■ Task description: Since the records include pictures, leave those out while you reproduce exactly and only the lines from the one containing "## 4. Do Asn28Pro" through the one containing "## 5. Is affinity", inclusive.

■ Task inputs:
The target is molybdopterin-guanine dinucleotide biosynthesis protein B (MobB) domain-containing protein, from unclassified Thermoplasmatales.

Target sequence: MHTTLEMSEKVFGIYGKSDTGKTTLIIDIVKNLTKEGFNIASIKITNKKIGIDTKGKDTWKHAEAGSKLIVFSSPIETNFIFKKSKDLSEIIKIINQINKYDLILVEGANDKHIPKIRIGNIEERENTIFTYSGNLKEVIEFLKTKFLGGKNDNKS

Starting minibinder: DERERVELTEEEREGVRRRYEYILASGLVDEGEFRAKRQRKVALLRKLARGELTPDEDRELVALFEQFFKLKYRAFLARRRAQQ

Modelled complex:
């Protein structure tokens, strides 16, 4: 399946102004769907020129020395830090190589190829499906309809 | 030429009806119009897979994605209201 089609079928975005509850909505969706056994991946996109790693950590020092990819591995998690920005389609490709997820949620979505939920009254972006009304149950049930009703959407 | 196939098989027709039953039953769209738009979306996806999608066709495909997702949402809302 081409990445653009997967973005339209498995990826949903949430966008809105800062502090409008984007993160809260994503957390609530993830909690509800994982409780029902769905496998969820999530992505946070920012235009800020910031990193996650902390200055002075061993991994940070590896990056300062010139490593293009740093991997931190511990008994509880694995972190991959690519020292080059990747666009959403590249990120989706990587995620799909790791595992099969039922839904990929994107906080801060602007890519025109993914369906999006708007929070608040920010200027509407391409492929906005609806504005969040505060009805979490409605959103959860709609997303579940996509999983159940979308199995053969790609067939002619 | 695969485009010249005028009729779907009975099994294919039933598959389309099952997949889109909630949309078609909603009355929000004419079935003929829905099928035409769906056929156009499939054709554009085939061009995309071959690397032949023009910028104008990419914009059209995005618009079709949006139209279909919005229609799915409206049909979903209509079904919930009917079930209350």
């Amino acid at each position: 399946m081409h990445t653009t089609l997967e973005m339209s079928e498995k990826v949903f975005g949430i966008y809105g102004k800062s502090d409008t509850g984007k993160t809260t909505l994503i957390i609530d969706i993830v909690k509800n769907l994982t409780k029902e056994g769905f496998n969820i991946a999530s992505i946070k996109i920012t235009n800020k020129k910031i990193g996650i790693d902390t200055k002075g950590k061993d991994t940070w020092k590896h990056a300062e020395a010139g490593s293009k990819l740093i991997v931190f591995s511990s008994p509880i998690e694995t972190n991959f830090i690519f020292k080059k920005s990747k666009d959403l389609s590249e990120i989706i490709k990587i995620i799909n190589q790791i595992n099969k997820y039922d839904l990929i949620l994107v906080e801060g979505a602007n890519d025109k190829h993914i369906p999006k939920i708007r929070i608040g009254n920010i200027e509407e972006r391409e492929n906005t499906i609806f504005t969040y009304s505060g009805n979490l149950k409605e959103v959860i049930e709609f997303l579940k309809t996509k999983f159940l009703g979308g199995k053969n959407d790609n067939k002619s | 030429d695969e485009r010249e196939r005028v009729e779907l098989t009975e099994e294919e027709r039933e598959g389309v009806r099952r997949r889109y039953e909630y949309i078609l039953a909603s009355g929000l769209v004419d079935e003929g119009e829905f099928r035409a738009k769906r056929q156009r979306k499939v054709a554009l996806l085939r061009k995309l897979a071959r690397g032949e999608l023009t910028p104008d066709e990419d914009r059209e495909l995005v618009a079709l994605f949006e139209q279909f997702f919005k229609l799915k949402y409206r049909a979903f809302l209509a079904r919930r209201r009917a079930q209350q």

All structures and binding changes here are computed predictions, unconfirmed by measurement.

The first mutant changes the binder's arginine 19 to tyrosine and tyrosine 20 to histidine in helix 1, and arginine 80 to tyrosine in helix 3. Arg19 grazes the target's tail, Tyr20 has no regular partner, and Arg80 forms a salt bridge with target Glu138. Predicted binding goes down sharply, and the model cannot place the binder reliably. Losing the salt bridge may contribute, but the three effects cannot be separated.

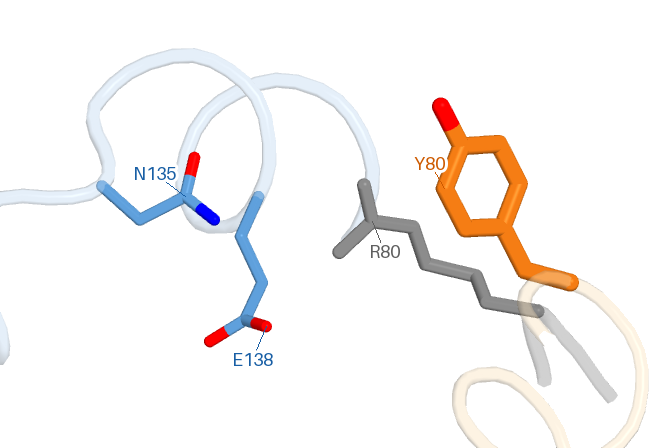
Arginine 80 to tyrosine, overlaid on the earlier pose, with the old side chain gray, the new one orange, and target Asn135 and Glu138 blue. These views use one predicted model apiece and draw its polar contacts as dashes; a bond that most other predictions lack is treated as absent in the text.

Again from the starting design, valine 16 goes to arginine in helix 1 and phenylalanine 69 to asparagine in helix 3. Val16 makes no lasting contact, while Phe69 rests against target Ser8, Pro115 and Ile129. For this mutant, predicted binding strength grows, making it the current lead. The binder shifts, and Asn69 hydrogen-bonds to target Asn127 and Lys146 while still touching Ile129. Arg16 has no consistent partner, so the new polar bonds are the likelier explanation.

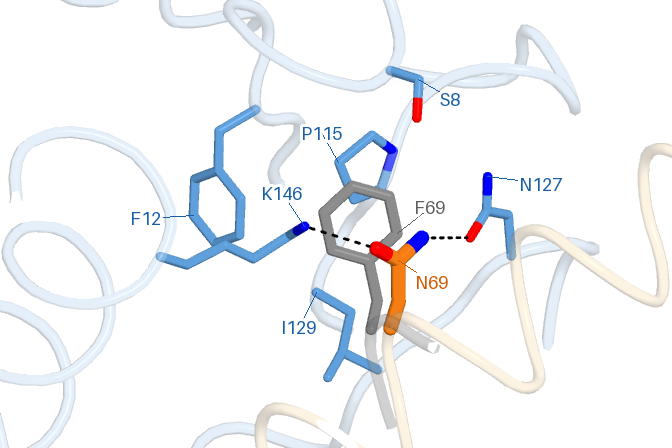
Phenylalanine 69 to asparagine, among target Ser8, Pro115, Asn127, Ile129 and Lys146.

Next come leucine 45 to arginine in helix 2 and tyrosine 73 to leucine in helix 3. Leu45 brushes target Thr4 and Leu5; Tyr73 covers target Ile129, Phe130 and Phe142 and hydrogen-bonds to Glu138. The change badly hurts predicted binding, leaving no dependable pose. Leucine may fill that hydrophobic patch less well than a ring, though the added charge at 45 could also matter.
--
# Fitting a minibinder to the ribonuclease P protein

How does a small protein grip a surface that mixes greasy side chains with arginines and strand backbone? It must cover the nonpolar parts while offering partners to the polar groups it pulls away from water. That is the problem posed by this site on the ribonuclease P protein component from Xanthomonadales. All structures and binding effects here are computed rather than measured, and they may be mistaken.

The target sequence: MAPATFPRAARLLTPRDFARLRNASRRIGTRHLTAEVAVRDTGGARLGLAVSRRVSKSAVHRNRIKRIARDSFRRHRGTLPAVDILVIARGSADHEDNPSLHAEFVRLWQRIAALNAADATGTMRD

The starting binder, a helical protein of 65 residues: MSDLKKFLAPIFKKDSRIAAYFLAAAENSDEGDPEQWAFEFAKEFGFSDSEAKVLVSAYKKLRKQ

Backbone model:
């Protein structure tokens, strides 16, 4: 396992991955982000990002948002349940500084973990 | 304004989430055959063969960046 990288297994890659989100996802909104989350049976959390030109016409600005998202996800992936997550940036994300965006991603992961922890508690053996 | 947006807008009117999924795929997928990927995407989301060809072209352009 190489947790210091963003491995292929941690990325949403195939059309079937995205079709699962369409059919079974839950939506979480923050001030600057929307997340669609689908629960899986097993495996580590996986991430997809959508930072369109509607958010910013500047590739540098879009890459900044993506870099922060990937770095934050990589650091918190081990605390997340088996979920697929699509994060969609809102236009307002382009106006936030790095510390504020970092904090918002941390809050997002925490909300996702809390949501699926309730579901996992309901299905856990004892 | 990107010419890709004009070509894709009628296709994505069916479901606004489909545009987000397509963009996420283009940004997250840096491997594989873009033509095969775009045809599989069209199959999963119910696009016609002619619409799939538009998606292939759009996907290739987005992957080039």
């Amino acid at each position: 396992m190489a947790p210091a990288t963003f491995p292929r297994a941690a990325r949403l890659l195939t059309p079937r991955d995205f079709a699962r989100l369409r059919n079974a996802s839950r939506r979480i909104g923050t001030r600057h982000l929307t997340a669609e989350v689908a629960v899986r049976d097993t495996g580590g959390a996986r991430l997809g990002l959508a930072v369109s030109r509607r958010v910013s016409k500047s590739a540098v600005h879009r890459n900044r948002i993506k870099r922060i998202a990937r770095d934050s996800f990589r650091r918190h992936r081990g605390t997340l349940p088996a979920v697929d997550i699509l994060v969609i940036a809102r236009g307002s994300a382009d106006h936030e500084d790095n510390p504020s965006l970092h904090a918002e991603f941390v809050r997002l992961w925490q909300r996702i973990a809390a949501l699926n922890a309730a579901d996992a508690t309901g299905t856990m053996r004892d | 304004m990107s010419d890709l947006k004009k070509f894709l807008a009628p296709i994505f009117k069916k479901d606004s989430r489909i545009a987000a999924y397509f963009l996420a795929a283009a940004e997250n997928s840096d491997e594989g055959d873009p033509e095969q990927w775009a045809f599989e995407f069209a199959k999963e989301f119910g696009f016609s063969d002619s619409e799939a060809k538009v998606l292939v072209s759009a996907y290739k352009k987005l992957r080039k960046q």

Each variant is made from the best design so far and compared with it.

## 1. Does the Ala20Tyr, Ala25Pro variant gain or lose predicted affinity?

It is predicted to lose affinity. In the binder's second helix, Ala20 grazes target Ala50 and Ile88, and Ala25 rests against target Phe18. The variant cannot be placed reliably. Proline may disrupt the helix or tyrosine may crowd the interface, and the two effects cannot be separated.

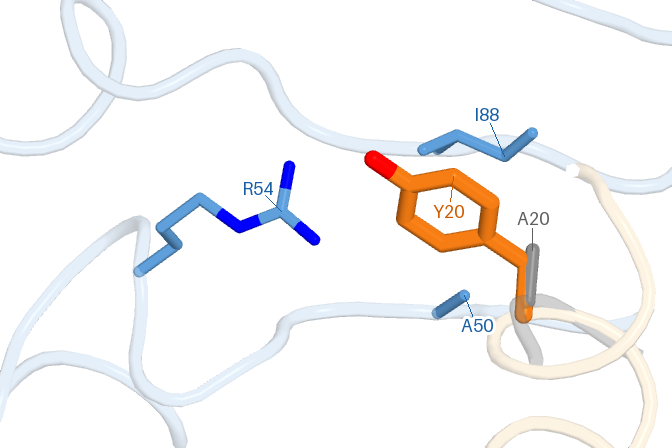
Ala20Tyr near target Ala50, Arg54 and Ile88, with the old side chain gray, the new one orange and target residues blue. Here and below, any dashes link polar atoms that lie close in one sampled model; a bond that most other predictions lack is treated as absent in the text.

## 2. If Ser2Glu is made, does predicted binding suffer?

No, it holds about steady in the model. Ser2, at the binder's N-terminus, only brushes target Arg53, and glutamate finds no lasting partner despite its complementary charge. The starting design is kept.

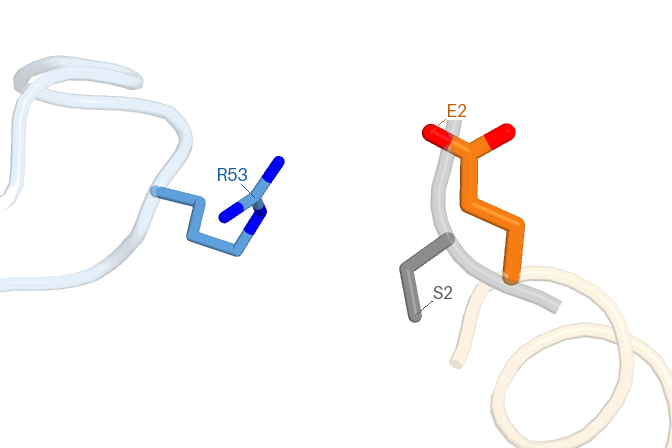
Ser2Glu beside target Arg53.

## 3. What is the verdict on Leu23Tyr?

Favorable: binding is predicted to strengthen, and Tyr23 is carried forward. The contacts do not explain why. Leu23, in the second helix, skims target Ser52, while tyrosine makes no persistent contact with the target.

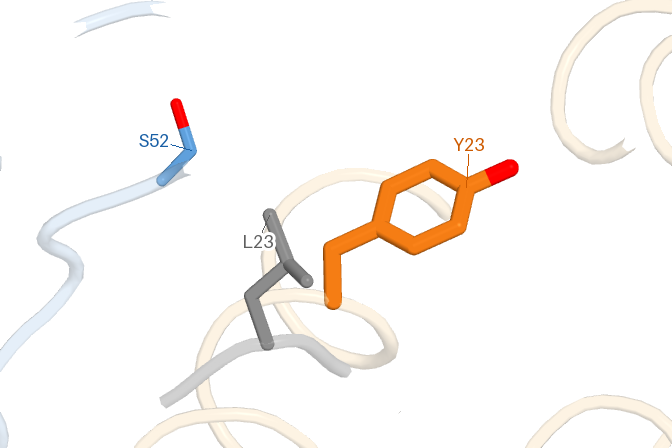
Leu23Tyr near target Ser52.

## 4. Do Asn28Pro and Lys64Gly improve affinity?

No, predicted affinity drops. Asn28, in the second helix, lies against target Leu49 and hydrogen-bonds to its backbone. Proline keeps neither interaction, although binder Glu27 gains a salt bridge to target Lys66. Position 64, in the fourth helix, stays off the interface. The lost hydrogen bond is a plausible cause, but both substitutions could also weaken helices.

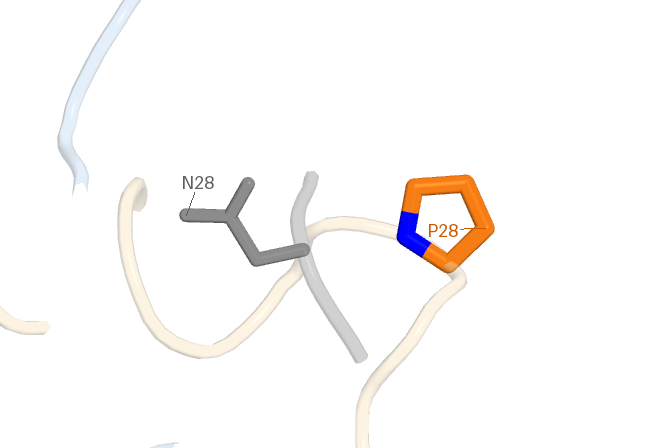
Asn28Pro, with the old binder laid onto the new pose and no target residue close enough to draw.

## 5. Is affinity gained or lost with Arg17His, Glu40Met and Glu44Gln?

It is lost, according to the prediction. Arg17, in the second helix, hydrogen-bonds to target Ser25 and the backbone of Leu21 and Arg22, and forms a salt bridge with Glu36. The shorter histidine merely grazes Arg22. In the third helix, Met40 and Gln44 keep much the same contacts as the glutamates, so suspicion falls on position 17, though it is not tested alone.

■ Result for this exercise:
## 4. Do Asn28Pro and Lys64Gly improve affinity?

No, predicted affinity drops. Asn28, in the second helix, lies against target Leu49 and hydrogen-bonds to its backbone. Proline keeps neither interaction, although binder Glu27 gains a salt bridge to target Lys66. Position 64, in the fourth helix, stays off the interface. The lost hydrogen bond is a plausible cause, but both substitutions could also weaken helices.

Asn28Pro, with the old binder laid onto the new pose and no target residue close enough to draw.

## 5. Is affinity gained or lost with Arg17His, Glu40Met and Glu44Gln?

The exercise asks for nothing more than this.